Voici quelques idées afin de recalibrer votre rythme circadien.
1. Prenez de la lumière le plus possible le plus tôt possible le matin.
2. Sortez prendre une marche ou manger à l’extérieur sur l’heure du dîner.
3. Passer un total d’au moins 30 à 40 minutes par jour dehors (20 le matin et 20 le midi) sans lunettes de soleil.
4. Exposez votre peau le plus possible.
5. Bloquez le plus possible la lumière artificielle 2 h avant d’aller au lit. Pour ce faire, vous pouvez porter des lunettes qui bloquent les rayons bleus, utilisez des chandelles et des lampes de sel rose à la maison, installez f.lux ou Iris sur votre ordinateur et activer le mode nuit sur votre téléphone intelligent.

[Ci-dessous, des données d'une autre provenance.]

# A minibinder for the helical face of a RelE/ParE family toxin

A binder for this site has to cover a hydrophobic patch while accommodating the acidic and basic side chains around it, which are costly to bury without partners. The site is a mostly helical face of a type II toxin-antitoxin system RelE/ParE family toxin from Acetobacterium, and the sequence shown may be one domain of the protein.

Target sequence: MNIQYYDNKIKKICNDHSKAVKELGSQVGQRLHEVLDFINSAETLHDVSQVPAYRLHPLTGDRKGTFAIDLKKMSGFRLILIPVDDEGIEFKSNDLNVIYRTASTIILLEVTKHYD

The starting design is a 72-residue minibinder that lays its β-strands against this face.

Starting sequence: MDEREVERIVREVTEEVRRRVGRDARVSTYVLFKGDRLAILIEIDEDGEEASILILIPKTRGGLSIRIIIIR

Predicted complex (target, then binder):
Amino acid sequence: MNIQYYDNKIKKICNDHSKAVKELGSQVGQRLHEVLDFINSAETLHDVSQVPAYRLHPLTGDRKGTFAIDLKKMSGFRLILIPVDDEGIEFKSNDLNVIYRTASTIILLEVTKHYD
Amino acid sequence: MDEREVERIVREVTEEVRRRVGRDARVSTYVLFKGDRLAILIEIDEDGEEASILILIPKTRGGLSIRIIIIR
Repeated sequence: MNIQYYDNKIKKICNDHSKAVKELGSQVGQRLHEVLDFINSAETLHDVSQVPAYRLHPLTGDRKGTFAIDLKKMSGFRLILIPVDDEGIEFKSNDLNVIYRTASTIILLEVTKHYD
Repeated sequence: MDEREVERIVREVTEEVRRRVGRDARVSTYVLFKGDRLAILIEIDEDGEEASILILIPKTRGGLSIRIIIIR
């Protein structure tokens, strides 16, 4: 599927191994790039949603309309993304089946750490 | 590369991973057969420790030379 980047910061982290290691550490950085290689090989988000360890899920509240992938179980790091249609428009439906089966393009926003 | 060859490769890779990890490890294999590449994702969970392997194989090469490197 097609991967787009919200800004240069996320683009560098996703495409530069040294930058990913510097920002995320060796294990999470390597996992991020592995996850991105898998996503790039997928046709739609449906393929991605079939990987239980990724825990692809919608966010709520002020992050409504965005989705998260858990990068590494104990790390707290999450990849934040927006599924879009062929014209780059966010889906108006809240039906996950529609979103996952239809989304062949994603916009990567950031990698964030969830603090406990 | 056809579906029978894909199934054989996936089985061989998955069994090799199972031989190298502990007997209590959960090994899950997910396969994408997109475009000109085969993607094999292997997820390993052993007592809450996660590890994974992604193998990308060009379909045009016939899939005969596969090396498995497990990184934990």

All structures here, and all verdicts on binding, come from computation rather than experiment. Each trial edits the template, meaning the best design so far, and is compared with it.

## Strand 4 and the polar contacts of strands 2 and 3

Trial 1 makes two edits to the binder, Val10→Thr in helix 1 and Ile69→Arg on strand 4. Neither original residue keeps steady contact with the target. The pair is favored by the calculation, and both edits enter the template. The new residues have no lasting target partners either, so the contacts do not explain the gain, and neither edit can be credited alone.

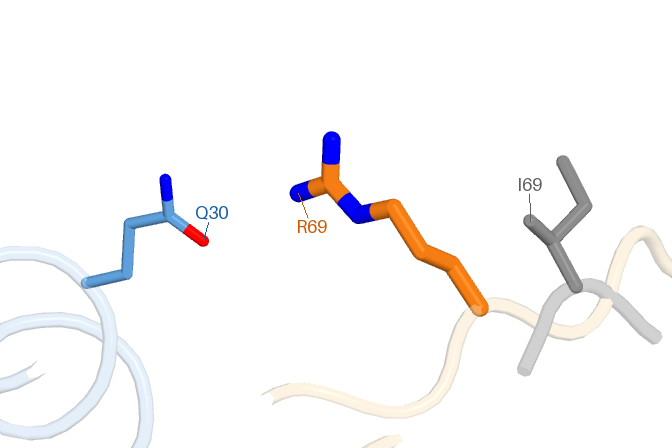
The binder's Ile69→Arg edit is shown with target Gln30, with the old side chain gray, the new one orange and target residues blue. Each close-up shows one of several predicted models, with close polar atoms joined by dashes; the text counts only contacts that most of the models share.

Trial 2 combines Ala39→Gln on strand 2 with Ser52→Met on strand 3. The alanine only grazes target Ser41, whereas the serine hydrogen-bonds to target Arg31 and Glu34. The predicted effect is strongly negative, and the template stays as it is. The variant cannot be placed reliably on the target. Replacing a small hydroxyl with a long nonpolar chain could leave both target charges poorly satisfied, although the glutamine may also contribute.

L’être humain dormait en moyenne 10 h par nuit avant l’invention de l’ampoule électrique. La moyenne est aujourd’hui à 6,7 heures par nuit. C’est lors de la nuit que notre corps se répare, qu’il sécrète l’hormone de croissance qui aide la régénérescence et la détoxification du corps. Je ne suggère pas nécessairement de viser 10 h par nuit, je suggère plutôt de maximiser la qualité de vos heures de sommeil et de votre santé en recalibrant votre horloge biologique à la bonne heure.
C’est d’autant plus important ici au Québec puisque nos variances de lumière sont importantes. Il n’y a probablement pas assez de lumière à l’hiver et trop à l’été.
Si vous n’avez pas un bon rythme circadien, c’est difficile d’être totalement en santé. C’est tout le profil hormonal et la fonction des mitochondries qui peut en être affectée et c’est beaucoup plus qu’une question de sommeil.